In 1885 he traveled to Berlin and studied at the Decorative Arts Museum, the famous collection of Chinese glass art.

He opened outlets in Paris (1885 ), Frankfurt ( 1887) and later in London. In 1889 he employed more than three hundred employees.

In the 1890s Gallé concentrated more and more on the glass art, although he previously won three gold medals for its faience work.

In 1901 he founded with his brothers Augustin and Antonin Daum and René Lalique and Gabriel Argy -Rousseau, the École de Nancy, which represented, among others, the interests of glass artists. He was its first president.

He died on 23 September 1904 in Nancy from leukemia. His widow and his son Paul Perdrizet led the operation until the early 30s on. However, it lacked the typical for the earlier years wealth of artistic and technical innovations.

Exhibitions and awards

  • Officer of the Legion of Honor, 1889
  • Commander of the Legion of Honor, 1900

Work and assessment

Although Gallé also occupied himself with wood and ceramic works, it is above all its glass and crystal work, which contributed to his international fame. His typical works include cameos glasses: monochrome blown vases that were captured with multiple layers of colored glass and cut into the various ornamental reliefs. In 1897 he invented a highly complicated technique called marquetry de verre, a sort of inlay in glass.

In his Verreries parlantes ( " Speaking glass art" ) he tried vases for specific text of contemporary symbolic Lyricist (eg, Baudelaire or Maurice Maeterlinck ) to model and had engraved appropriate lines of poetry.

His vases and lampshades are sought-after collector's items and are exhibited in many museums around the world.

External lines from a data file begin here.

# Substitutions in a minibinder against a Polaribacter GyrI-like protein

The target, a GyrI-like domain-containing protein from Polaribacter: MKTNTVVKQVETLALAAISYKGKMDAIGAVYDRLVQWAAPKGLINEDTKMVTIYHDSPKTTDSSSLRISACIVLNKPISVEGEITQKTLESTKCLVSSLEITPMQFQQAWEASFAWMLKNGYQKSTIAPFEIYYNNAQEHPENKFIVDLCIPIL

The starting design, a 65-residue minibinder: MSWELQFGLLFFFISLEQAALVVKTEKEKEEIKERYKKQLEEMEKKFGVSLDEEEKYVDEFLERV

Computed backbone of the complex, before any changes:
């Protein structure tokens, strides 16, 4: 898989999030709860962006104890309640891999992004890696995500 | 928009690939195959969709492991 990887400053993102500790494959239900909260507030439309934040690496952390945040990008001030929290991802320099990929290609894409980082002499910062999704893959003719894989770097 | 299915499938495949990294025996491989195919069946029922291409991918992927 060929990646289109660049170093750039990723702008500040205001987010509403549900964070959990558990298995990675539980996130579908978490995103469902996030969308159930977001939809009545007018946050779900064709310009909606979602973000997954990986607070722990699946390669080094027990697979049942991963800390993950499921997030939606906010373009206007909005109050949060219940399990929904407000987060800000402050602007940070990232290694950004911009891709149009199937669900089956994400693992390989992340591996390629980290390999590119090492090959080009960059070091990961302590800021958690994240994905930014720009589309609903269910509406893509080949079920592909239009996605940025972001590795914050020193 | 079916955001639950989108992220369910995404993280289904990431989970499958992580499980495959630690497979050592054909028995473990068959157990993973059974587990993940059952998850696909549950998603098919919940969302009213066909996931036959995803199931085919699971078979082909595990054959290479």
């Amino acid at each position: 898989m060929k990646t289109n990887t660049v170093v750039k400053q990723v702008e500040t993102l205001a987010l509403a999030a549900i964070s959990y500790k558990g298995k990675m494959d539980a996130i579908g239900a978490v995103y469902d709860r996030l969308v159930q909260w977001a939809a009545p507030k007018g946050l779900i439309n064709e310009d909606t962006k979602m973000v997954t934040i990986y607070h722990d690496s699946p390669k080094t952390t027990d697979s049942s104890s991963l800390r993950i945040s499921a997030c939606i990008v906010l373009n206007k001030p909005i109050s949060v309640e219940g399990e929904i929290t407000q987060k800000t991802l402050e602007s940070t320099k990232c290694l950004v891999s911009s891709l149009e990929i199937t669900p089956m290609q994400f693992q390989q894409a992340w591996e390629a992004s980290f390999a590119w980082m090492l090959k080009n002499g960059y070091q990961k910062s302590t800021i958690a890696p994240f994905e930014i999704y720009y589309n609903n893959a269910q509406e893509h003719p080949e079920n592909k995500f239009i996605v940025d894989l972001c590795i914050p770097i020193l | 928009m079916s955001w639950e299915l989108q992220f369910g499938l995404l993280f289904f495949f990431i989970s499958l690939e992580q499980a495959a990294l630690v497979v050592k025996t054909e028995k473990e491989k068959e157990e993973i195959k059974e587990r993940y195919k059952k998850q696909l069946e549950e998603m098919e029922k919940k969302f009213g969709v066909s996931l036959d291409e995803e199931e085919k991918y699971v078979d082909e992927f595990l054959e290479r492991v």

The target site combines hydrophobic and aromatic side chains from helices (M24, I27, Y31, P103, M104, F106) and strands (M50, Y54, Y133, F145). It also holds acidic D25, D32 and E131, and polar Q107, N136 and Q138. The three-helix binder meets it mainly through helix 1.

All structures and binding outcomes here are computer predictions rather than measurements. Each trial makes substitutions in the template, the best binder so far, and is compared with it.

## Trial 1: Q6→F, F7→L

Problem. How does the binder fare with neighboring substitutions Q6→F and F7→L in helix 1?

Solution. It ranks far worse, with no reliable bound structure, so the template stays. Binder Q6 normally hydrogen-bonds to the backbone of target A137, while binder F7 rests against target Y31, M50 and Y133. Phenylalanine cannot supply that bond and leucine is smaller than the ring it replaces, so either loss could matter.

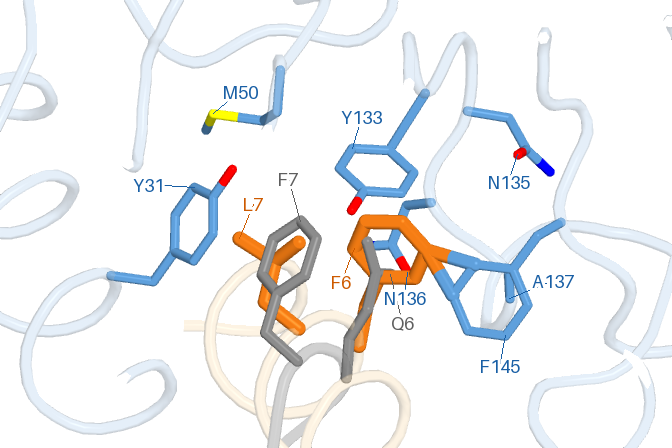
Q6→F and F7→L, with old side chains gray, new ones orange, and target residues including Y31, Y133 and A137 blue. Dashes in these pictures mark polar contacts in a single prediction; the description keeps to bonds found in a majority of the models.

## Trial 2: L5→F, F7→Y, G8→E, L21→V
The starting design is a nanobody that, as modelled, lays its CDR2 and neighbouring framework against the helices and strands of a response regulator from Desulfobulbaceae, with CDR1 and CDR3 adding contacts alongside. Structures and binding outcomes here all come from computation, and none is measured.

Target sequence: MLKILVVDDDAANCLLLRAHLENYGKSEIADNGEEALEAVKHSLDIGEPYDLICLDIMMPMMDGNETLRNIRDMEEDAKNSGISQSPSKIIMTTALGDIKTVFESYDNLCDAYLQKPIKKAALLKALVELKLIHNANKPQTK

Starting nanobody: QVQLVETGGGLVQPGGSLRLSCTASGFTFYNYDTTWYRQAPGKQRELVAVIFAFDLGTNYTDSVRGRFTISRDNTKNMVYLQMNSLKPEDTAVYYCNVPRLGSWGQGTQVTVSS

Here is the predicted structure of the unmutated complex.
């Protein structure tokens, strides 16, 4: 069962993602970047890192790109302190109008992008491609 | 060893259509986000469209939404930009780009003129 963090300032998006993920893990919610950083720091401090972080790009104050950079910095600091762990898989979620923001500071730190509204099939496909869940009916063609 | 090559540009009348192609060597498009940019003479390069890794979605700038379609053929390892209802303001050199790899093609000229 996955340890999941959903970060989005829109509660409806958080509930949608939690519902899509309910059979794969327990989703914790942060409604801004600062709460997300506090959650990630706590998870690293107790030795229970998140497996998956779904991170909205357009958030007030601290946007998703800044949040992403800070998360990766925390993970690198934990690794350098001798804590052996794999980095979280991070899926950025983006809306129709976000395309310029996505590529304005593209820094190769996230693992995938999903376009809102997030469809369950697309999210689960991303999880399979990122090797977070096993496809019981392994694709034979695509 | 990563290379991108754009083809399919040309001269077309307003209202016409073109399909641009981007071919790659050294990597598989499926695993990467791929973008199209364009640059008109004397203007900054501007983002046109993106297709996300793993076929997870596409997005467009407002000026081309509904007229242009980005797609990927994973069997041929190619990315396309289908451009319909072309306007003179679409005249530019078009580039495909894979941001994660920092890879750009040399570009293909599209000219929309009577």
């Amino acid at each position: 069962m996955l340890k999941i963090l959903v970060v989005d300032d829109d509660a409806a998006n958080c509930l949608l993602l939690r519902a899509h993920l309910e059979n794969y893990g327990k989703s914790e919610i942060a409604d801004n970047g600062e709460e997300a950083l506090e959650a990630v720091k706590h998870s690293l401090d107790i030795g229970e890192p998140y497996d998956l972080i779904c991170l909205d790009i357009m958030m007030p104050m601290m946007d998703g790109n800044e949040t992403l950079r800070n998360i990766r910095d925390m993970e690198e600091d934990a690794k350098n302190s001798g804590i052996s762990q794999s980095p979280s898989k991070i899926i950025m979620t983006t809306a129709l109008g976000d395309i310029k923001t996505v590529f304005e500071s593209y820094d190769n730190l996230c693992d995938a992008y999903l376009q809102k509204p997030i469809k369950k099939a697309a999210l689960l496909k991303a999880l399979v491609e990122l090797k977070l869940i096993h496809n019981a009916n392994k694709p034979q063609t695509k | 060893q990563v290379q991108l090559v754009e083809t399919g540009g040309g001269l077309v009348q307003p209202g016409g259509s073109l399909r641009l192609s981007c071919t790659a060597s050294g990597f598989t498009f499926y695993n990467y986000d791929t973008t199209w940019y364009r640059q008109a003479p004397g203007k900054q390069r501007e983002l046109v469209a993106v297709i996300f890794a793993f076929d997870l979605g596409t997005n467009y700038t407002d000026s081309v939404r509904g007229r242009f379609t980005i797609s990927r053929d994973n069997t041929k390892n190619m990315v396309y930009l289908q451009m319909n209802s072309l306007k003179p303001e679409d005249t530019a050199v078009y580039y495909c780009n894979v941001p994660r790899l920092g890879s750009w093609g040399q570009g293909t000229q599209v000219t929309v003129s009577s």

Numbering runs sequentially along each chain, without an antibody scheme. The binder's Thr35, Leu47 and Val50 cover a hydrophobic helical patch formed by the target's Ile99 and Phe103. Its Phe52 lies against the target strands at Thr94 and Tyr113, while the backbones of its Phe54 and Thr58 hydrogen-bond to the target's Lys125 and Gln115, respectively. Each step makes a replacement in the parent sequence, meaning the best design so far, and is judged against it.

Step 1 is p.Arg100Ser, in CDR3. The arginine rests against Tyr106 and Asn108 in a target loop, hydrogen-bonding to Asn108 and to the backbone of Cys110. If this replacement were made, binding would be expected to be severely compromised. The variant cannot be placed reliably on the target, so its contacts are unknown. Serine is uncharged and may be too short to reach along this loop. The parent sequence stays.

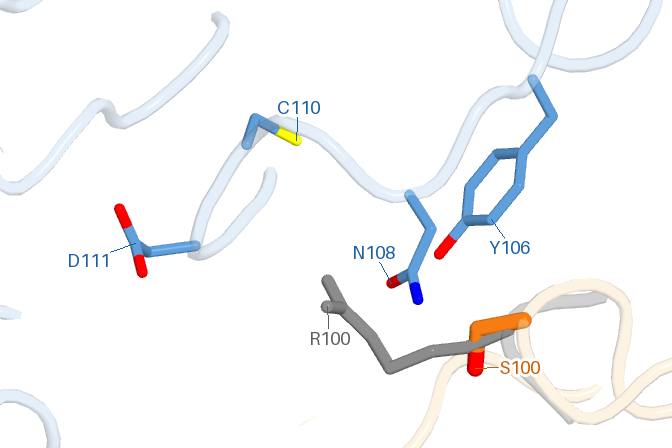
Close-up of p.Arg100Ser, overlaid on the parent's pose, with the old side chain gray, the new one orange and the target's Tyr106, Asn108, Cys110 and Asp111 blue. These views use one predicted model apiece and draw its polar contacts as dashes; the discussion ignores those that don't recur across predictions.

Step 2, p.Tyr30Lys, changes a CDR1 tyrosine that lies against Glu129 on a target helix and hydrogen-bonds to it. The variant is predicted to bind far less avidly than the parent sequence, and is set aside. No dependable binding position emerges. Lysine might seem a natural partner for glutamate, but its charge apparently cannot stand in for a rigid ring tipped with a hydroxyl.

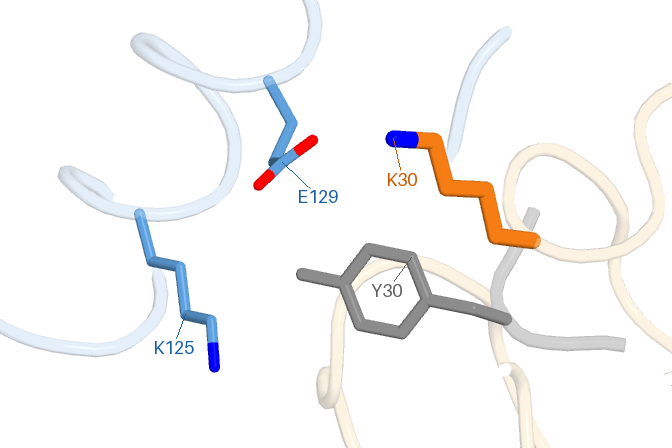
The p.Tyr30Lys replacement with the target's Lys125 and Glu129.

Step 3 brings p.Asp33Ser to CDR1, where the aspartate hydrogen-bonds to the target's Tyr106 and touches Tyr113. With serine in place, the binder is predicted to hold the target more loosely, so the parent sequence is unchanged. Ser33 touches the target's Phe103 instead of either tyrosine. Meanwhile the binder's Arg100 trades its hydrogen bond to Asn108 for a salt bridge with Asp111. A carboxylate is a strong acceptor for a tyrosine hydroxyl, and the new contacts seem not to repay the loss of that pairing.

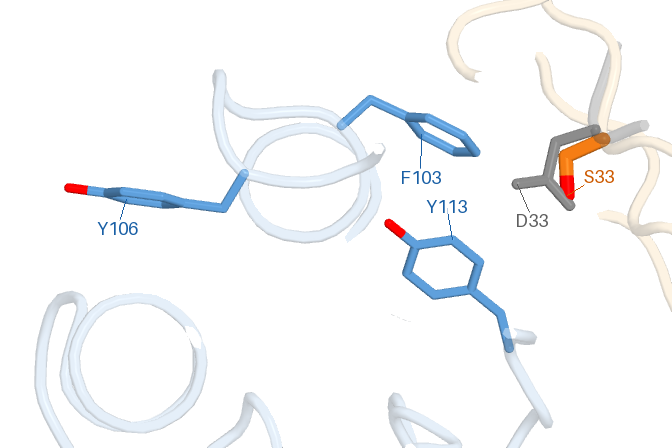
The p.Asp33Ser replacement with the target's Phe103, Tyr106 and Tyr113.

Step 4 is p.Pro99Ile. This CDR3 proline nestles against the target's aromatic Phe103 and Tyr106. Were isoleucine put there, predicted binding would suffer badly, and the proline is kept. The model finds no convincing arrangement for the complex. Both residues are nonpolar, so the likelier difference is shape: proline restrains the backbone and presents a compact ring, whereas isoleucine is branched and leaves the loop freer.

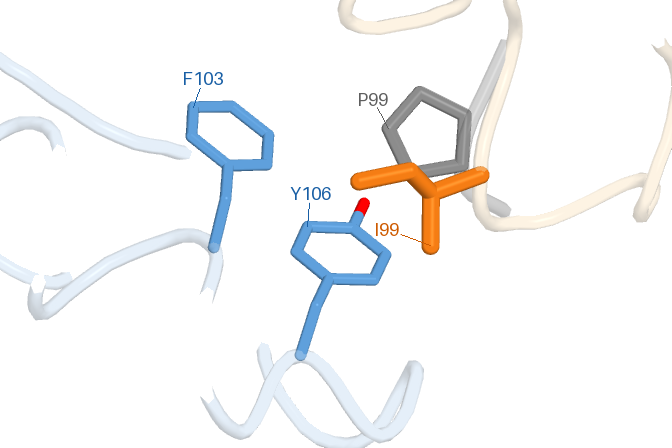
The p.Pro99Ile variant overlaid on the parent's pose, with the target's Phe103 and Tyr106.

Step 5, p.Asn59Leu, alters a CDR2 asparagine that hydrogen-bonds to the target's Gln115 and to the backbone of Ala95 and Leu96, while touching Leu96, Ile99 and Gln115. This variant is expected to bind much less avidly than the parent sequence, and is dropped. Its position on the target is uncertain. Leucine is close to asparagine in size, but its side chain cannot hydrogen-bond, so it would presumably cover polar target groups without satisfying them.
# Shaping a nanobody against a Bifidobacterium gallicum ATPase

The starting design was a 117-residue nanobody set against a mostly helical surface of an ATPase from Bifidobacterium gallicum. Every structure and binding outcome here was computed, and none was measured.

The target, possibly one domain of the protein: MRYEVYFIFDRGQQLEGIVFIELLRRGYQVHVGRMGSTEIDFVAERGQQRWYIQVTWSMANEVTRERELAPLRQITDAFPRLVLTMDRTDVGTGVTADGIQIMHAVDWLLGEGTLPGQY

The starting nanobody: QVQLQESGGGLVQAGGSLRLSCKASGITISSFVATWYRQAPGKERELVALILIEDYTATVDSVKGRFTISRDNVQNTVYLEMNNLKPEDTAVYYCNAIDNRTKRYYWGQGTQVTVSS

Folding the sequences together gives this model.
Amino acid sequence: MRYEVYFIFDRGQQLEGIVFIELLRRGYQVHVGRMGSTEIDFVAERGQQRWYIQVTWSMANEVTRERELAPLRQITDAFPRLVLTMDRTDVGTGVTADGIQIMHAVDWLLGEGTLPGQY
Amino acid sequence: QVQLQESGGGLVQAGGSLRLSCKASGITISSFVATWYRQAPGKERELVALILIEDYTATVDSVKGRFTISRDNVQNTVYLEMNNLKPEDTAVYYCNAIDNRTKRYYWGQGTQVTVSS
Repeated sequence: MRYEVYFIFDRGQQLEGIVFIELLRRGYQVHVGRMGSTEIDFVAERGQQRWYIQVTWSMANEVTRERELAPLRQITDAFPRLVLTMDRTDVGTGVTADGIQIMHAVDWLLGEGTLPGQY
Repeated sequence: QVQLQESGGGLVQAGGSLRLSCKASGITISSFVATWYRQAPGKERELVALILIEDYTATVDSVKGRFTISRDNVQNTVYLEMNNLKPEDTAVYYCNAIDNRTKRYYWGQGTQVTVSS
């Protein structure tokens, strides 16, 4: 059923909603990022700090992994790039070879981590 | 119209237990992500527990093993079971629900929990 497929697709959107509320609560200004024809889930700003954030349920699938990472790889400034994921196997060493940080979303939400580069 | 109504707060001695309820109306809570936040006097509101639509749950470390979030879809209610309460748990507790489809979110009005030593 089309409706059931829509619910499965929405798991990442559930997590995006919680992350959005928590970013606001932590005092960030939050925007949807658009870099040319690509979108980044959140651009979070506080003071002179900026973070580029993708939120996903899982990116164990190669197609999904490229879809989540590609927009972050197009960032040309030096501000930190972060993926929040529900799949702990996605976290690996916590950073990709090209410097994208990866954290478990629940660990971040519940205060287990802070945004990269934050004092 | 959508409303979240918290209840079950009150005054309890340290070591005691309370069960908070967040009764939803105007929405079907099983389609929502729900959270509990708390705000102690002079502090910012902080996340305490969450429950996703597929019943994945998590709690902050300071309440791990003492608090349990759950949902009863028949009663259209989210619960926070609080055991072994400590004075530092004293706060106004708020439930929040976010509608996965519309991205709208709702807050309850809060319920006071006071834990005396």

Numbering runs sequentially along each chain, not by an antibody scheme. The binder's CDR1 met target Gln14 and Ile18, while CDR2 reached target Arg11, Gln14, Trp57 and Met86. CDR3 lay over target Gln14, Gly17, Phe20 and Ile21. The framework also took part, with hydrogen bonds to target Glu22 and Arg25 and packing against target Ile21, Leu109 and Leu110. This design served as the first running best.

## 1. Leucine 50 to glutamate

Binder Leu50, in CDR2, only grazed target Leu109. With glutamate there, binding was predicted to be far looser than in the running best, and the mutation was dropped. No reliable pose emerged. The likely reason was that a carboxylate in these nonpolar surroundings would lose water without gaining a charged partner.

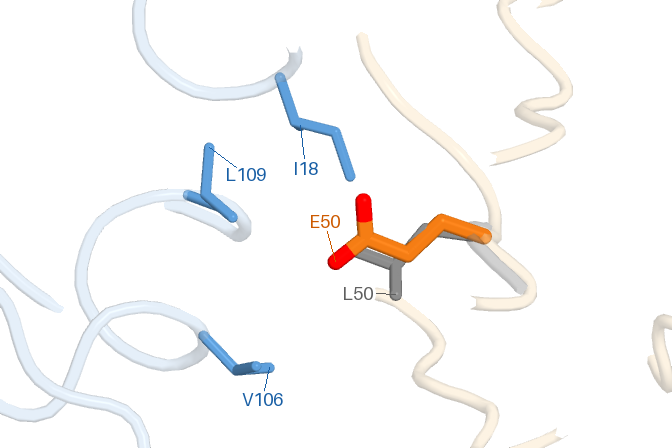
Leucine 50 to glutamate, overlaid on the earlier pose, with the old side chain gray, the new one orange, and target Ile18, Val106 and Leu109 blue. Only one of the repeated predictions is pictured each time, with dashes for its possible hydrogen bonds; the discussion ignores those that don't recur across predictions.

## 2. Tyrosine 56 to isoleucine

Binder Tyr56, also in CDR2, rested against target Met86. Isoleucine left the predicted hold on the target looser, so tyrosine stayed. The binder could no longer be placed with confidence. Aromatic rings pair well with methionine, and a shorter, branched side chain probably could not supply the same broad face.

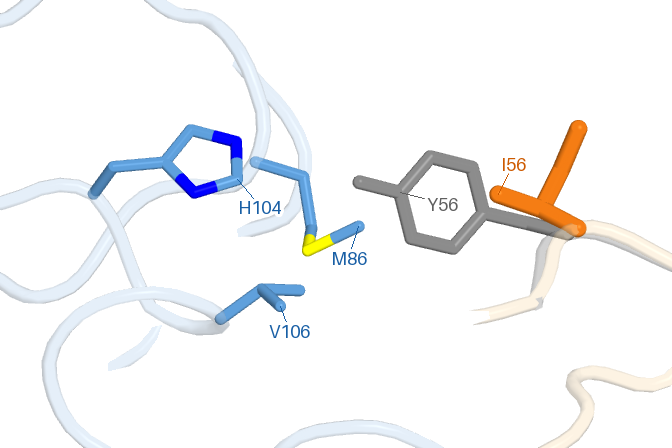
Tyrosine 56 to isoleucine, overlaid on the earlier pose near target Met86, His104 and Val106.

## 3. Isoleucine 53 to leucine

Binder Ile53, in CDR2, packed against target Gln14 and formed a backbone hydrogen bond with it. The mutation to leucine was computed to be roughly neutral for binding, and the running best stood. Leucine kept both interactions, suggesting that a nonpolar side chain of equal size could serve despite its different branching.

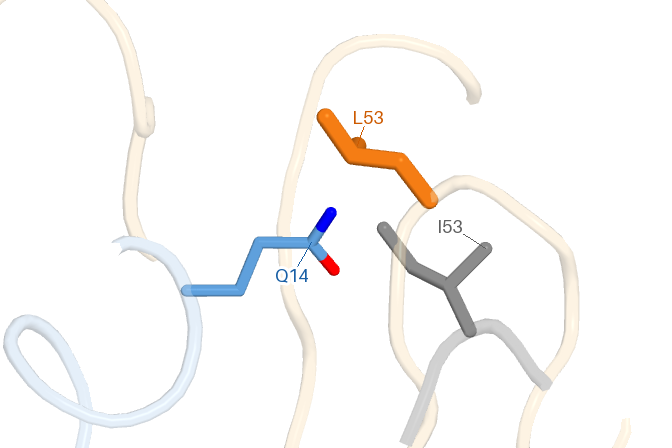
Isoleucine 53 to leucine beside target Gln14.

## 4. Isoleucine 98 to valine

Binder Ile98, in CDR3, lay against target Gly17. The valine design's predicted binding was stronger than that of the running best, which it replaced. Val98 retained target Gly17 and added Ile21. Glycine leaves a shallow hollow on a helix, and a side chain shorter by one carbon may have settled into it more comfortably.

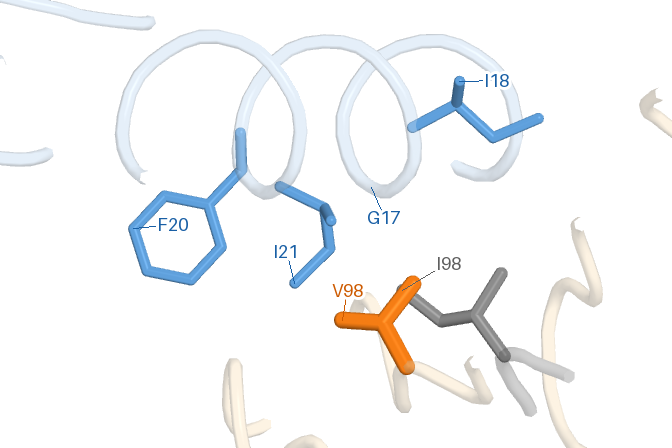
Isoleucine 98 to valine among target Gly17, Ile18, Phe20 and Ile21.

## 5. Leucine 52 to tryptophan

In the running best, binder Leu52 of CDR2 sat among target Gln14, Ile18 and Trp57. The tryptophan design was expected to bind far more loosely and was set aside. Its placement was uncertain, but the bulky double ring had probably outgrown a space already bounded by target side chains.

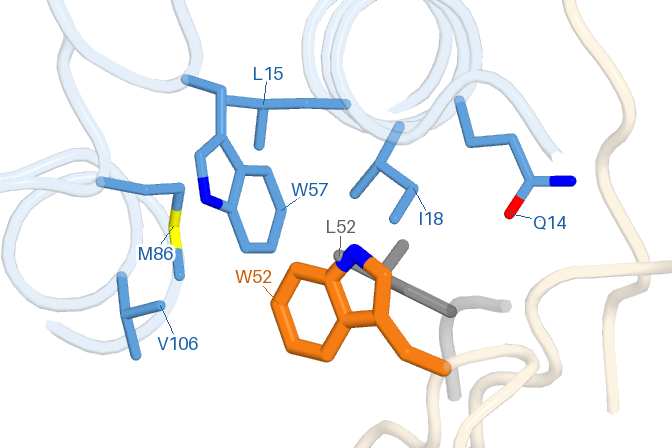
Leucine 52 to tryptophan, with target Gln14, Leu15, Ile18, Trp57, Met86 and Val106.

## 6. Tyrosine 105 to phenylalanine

He got his inspiration from extensive involvement with nature: he was early on fascinated by the world of plants and put these impressions into his designs. Like many artists of his time Gallé was influenced by Japonism, whose style is again found in the ornamental decoration of some of his art glasses. Following the pattern of nature he made also furniture designs with partially precious inlay work, in which he combined indigenous and exotic wood effective.

Emile Galle is considered one of the most outstanding glass artists of his time. The art world owes her great and decisive progress in the development of glass art. He managed to combine intense colors and still got transparency of the glasses.

Curiosities

The 1948-born Swiss writer Martin Suter published in 2011 the novel Allmen and the Dragonflies ( ISBN 978-3-257-06777-4 ). At the center of the novel are five Gallé bowls with dragonflies. Their theft, sale and re-emergence in the context of insurance fraud worth millions and ruthless passion for collecting drive the action.